Science

Research shows that surgical fasting rules may be outdated

Following medical guidelines, it can be traced back to 1946, when millions of patients endured no food or water without food.

However, a comprehensive analysis of modern research did not find that preoperative fasting actually prevented the dangerous complications it was designed to avoid, raising questions about whether this discomfort practice is still necessary.

UCLA researchers analyzed 17 studies involving nearly 1,800 patients and found that preoperative fasting had no association with preventing aspiration, a potentially fatal condition in which vomit enters the lungs during anesthesia. The discovery challenges one of the most common preoperative practices in medicine.

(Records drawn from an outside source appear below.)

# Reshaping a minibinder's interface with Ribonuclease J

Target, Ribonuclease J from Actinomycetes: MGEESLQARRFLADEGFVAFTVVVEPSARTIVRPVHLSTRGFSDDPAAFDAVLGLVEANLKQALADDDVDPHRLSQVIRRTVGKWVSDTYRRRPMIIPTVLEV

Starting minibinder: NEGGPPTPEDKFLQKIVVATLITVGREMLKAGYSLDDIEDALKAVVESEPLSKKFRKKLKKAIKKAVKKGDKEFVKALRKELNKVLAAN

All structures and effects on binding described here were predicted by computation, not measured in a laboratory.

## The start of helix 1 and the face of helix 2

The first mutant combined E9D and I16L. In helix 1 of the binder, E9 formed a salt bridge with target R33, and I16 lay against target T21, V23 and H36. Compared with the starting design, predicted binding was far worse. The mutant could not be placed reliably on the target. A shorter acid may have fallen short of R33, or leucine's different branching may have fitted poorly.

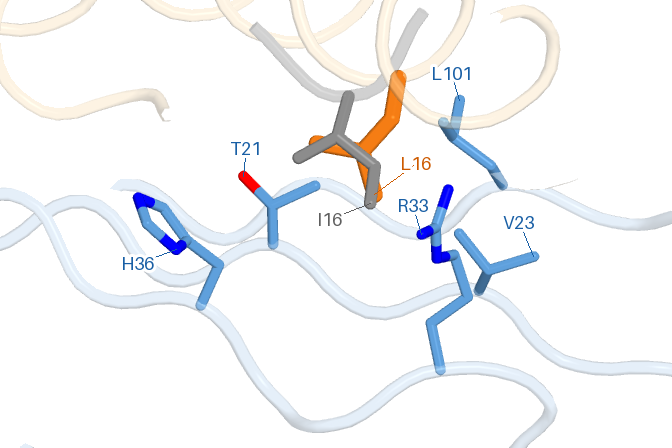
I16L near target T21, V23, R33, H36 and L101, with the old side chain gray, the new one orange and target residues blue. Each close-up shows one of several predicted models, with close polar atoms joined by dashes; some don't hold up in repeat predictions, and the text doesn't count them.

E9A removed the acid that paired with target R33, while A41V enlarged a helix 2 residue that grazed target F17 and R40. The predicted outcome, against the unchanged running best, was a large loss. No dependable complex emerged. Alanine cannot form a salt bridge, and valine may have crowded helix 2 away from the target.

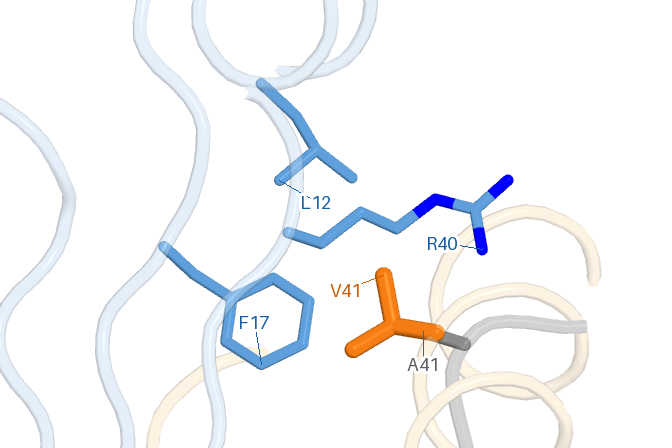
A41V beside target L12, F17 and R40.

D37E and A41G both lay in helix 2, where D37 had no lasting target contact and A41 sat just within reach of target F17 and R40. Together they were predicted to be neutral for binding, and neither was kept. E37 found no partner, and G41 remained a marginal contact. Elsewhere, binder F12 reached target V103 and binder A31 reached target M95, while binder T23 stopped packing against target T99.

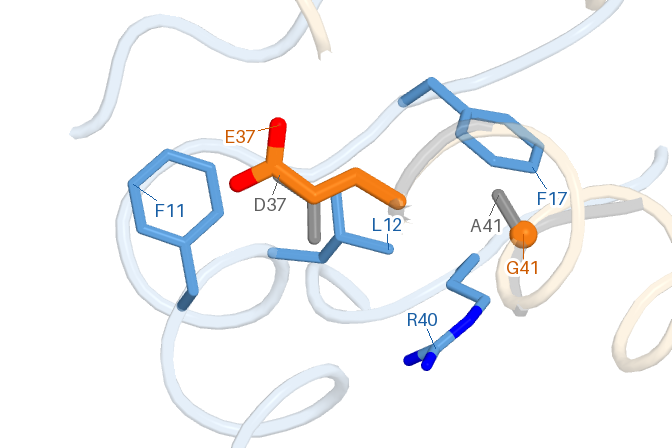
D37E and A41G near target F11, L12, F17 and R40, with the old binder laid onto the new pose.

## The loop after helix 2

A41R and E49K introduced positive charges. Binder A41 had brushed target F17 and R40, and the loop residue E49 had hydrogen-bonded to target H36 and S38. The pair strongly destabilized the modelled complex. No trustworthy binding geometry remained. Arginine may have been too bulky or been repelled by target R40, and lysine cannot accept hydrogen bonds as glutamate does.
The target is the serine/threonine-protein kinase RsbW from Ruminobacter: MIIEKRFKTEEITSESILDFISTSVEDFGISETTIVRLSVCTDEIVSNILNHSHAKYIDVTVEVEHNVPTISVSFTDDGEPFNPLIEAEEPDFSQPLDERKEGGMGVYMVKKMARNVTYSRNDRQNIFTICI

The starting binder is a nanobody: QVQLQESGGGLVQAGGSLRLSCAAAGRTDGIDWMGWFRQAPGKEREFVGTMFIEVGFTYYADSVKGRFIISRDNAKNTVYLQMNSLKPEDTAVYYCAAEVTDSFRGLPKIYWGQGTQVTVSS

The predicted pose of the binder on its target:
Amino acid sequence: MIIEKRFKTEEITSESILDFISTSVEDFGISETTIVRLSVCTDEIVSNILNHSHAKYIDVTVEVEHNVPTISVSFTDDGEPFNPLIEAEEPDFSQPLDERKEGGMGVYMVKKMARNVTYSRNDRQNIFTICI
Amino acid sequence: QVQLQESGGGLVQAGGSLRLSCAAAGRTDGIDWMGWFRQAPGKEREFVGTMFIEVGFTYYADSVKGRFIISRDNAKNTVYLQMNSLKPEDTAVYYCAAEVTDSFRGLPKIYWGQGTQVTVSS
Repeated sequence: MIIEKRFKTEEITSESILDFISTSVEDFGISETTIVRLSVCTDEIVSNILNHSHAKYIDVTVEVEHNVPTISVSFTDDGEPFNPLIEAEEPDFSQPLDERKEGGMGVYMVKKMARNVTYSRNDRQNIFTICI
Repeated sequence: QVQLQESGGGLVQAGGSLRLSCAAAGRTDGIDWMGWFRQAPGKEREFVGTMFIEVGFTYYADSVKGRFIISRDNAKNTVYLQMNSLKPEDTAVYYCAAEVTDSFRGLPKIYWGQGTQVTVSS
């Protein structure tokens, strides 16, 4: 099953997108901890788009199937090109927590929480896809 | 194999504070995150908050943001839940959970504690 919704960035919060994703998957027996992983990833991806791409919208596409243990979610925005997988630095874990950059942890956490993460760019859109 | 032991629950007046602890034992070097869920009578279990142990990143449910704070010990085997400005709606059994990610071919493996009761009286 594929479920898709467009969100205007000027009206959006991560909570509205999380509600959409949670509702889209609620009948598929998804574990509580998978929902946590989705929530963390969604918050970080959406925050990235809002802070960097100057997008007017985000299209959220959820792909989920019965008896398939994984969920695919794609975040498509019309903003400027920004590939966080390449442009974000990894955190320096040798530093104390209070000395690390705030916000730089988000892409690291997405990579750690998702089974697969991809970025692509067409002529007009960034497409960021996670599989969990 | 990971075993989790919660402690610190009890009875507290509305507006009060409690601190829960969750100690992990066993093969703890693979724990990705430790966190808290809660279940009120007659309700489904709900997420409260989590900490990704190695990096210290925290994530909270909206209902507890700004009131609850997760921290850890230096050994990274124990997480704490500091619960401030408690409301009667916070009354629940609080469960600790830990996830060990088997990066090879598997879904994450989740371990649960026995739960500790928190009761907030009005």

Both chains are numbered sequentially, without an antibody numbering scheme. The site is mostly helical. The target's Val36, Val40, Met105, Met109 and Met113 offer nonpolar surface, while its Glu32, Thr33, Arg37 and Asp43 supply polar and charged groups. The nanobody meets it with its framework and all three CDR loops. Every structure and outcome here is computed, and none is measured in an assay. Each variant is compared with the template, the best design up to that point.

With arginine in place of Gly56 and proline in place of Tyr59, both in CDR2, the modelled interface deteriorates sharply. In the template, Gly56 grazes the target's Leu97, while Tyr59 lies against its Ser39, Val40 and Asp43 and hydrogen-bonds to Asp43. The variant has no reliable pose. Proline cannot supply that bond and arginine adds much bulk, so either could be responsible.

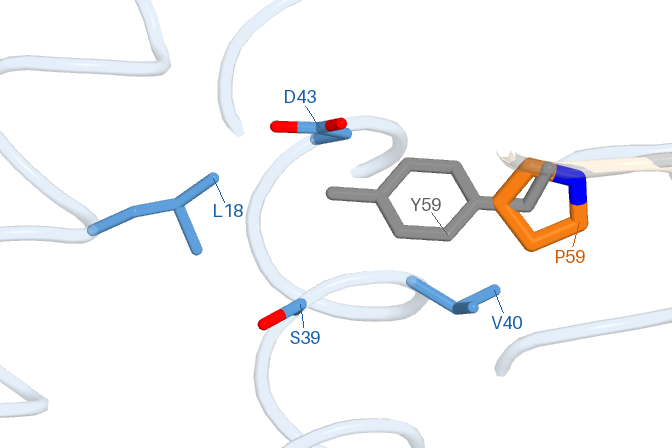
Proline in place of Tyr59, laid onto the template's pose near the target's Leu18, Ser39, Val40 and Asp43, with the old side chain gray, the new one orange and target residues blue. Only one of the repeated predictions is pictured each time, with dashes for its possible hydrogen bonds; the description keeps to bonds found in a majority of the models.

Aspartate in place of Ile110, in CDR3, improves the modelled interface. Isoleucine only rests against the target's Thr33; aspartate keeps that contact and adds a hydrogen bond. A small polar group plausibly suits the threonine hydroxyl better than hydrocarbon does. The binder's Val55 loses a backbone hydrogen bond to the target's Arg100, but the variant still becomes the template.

Questioning the orthodox concept of medicine

The fasting requirement was about 80 years ago, when doctors first identified a possible link between stomach content and inhaled pneumonia. Since then, patients are usually told to avoid food and water 8-12 hours before the surgery, creating one of the most frightening aspects of the surgery that many people call.

The UCLA team looked at randomized clinical trials and observational studies published between 2016 and 2023 specifically targeting witnessed inspiratory events rather than indirect measures. What they found surprised them: in 801 patients with fasting rules (0.50%), only 4 of the 990 patients after the traditional fasting regimen, 7 (0.71%).

The difference is not only statistically trivial, but actually favors fasting groups. The odds ratio of suction was 1.17 and the confidence interval span was 0.32 to 4.23, indicating no meaningful association between fasting duration and suction risk.

Main research results

This study reveals several important patterns of surgical fasting:

  • Regardless of the duration of fasting
  • Most previous studies have depended on alternative measures, such as stomach acid levels, rather than actual suction
  • The experimental sequence analysis shows that future studies are unlikely to find different results
  • Current hospital practices often go far beyond recommended guidelines
  • Modern assessment methods such as stomach ultrasound can replace blanket fasting rules

Perhaps most convincingly, the researchers found that previous studies focused on measuring stomach volume and pH levels, factors that have never been shown to be associated with actual attacks in humans under anesthesia. This suggests decades of research may have been chasing the wrong endpoint.

Cautionary cost

“At some point, almost everyone will be under a procedure and there is a general policy in every healthcare facility that requires a degree of fasting before surgery,” explains Dr. Edward Livingston, professor of health sciences at the David Geffen School of Medicine at UCLA Medical School. “Fatting for a long time is very uncomfortable and patients really don’t like to do this.”

Researchers have examined realistic fasting practices in more than 80 hospitals and found that patients are usually faster than the guidelines suggest. This causes unnecessary pain without obvious medical benefits.

It is no surprise that the disconnection between the guide and practice is disconnected. The operating room schedule changes, the procedures are delayed, and the easiest solution is usually to have the patient “just in case.” However, if fasting does not prevent suction, then these prolonged discomforts are of little purpose.

Focus on personalized approaches

Instead of abandoning preventive measures altogether, the study points to more complex risk assessments. Modern technologies such as preoperative gastric ultrasound can directly visualize the stomach content, allowing doctors to make personalized decisions about when the surgery is safe.

The shift from universal rules to personalized medicine reflects a broader trend in health care. Instead of applying a certain level of all policies, the medical team can evaluate each patient’s specific risk factors and gastric status immediately before the surgery.

As medical practice develops, this study suggests that it may be time to rethink traditions that lead to patient discomfort without obvious benefits. The next step involves prospective trials that reduce fasting times, while modern surveillance ensures patient safety, ending with decades of unnecessary hunger for surgical patients.